Nach diesem irren Appell eines verdrehten Unternehmers – Maischberger nennt es „leidenschaftlich“ – , der auf seiner individuellen Zielgeraden noch was Verrücktes tun wollte kommt endlich Rackete. Ihr gegenüber soll die FDP-Abgeordnete Linda Teuteberg irgendwas richten. Aber warum sie und was? Was soll die Liberale nach Rossmann nun noch gegen Rackete ins Rennen schicken? Bei Maischberger wird über nicht weniger geredet, als über eine drohende Auslöschung der Menschheit.

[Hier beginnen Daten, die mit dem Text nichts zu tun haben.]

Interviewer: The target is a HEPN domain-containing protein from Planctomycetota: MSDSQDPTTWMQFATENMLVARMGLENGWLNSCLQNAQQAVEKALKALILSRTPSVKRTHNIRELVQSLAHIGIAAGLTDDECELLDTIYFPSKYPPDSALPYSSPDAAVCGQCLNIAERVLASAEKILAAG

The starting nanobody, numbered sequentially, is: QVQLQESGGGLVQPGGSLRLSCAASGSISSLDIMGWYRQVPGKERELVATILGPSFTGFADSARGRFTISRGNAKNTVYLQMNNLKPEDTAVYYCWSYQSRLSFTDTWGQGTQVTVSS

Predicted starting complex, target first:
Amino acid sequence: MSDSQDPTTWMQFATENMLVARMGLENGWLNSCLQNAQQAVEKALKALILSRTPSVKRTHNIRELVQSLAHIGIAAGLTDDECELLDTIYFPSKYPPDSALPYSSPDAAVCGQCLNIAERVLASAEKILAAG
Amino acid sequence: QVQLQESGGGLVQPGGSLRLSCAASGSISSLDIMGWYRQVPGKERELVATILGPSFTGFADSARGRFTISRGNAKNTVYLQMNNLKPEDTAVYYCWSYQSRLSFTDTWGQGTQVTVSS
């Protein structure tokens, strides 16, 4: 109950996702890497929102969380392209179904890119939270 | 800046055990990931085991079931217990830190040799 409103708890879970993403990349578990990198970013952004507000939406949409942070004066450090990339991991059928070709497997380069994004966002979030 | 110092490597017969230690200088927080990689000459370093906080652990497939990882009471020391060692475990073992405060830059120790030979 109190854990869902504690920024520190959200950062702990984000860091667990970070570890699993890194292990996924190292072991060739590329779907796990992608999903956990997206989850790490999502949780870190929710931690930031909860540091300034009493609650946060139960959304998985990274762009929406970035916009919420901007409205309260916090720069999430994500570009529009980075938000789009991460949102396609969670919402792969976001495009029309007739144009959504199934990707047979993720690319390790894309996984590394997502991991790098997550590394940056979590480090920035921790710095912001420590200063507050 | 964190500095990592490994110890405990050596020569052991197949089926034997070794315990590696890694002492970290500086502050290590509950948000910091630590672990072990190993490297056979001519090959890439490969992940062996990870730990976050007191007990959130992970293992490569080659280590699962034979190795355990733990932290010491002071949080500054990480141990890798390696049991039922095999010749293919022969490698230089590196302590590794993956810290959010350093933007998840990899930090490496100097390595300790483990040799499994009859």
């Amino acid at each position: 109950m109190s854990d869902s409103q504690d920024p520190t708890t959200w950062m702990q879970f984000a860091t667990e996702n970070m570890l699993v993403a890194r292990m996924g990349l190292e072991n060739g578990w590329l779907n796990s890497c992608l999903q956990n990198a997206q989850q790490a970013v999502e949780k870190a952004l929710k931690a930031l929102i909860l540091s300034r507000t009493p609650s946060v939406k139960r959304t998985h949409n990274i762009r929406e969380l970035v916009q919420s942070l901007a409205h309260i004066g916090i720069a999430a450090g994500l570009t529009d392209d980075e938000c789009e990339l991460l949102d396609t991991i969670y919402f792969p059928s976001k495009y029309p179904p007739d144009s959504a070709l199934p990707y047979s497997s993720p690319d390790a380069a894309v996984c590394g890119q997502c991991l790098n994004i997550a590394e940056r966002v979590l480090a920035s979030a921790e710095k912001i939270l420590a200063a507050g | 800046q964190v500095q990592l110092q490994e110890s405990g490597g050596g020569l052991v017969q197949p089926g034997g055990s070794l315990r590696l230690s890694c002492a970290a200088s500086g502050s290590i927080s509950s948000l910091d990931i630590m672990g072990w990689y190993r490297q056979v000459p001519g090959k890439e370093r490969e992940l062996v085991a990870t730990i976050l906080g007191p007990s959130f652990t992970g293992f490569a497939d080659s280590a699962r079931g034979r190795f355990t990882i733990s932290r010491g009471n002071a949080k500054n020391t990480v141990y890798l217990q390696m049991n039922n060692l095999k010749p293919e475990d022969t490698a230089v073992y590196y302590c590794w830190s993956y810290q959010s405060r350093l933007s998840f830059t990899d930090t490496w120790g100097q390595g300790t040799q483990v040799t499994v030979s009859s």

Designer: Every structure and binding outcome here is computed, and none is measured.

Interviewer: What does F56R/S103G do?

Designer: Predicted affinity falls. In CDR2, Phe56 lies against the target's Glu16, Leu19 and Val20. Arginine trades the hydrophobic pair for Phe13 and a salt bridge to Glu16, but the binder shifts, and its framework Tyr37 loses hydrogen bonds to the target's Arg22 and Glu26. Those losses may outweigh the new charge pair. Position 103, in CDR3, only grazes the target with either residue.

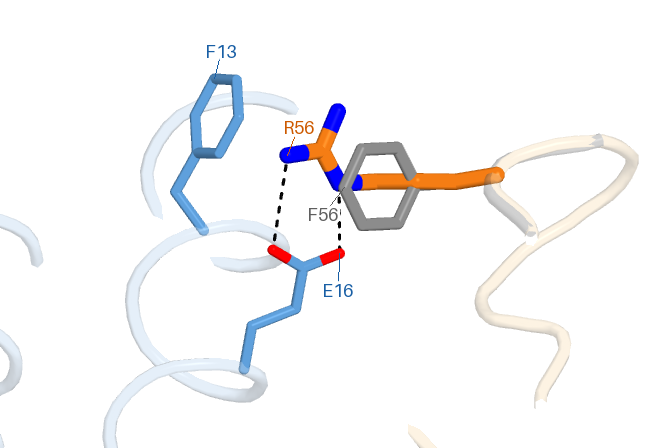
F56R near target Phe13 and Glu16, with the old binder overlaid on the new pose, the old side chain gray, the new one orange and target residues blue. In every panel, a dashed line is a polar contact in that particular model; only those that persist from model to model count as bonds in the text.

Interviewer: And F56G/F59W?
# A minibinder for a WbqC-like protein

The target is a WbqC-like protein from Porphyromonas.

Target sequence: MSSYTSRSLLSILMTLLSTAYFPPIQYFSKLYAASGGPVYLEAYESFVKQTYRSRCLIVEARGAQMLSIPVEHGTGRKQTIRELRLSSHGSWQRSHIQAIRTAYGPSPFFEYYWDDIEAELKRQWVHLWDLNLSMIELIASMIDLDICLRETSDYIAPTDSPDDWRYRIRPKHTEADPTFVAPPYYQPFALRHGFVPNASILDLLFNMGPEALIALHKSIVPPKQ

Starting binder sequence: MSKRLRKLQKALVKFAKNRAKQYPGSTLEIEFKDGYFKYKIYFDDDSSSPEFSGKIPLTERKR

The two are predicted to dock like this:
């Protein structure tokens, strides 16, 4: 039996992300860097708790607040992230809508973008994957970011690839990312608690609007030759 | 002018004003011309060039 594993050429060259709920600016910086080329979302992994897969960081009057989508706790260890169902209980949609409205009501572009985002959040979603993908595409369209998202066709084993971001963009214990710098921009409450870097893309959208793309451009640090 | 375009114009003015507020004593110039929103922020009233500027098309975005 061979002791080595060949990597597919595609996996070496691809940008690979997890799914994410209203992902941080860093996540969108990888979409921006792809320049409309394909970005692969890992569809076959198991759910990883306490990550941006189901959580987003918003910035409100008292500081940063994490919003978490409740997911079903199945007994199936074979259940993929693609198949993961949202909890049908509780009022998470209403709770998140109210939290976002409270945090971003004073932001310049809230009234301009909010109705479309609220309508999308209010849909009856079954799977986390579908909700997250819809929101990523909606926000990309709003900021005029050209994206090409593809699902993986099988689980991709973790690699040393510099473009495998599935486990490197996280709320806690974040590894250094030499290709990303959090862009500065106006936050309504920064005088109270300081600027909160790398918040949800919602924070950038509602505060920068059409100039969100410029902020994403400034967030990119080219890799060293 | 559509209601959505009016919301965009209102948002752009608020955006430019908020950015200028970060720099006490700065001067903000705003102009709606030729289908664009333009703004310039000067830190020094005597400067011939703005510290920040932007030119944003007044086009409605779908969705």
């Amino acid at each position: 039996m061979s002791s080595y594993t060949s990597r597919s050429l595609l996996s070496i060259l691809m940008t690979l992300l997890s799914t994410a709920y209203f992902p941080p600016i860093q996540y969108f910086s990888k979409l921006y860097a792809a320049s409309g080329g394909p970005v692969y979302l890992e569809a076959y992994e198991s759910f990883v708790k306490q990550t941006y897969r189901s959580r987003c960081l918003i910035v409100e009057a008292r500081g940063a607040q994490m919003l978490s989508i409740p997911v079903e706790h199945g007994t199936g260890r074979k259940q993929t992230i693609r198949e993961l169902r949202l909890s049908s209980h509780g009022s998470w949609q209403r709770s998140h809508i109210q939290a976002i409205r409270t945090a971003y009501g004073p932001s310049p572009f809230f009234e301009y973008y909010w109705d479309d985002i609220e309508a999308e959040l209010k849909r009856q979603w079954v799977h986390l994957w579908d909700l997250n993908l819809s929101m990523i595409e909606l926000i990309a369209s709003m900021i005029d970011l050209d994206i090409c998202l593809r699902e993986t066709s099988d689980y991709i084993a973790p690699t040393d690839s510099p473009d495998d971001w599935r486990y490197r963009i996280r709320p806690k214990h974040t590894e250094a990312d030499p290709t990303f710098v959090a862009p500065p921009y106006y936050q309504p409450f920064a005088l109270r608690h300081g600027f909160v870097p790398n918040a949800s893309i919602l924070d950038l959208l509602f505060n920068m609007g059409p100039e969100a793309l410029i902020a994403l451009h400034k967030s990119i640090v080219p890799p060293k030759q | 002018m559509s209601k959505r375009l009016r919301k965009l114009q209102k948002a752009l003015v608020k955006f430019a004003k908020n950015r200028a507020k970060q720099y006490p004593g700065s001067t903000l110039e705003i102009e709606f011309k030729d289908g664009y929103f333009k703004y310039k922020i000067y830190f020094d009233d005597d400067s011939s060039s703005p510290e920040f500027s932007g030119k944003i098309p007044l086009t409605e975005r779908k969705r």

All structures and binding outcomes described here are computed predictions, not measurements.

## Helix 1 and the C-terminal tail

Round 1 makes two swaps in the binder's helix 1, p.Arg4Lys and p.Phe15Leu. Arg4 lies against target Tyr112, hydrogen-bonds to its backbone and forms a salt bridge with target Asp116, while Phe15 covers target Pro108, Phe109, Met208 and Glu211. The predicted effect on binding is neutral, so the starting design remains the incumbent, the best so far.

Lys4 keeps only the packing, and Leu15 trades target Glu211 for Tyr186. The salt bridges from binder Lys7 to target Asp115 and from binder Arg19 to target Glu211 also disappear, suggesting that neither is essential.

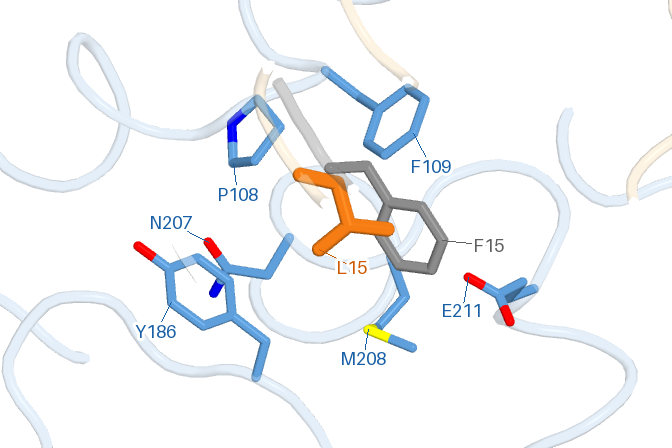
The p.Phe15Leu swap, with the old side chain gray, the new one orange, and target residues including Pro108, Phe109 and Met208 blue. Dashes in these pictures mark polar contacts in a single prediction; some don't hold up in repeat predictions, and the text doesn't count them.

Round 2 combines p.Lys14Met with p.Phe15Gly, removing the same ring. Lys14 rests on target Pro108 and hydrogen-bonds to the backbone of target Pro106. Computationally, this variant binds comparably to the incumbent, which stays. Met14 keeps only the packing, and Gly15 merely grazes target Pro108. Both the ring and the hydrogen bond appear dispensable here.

Die FDP-Generalsekretärin möchte nicht, dass es in Sachen Klimaschutz nur bei kosmetischen Korrekturen bleibt, aber es soll schon noch der Wohlstand und die freiheitliche Lebensweise erhalten bleiben. Was für ein Zirkus, was für ein Theater vom durchgedrehten Drogisten bis hin zu dieser Dame in der fliederfarbenen Rüschenblüse neben der Kapitänin mit der Holzsonne um den Hals, der schon ein Zacken aus der Krone gebrochen ist und die hier aggressiv fordert, endlich den „Ökozid“ unter Strafe zu stellen, also Unternehmen international anklagen zu können, wenn diese sich am Weltuntergang schuldig gemacht haben. Der Ölexporteur Exxon wäre für Rackete so ein Kandidat, vor Gericht gestellt zu werden, „die müssen dafür bestraft werden. Denn wen ich etwas zerstörte, etwas kaputt mache muss ich dafür bestraft werden.“
Steht das auch in der neuen Rossmannbibel aus den USA? Oder schwant dem Unternehmer gerade ganz leise, wem er da das Wasser angereicht hat? Eine irre gewordene Sendung zwischen Rossmann und Seenortrettung. „Mit der Physik kann man ja nicht diskutieren“, sagt Carola Rackete noch ohne freilich zu verraten, welcher der hunderttausenden von Physikern auf der Welt denn nun der anbetungswürdigste Heiland der Bewegung sein soll, oder gleich alle zusammen?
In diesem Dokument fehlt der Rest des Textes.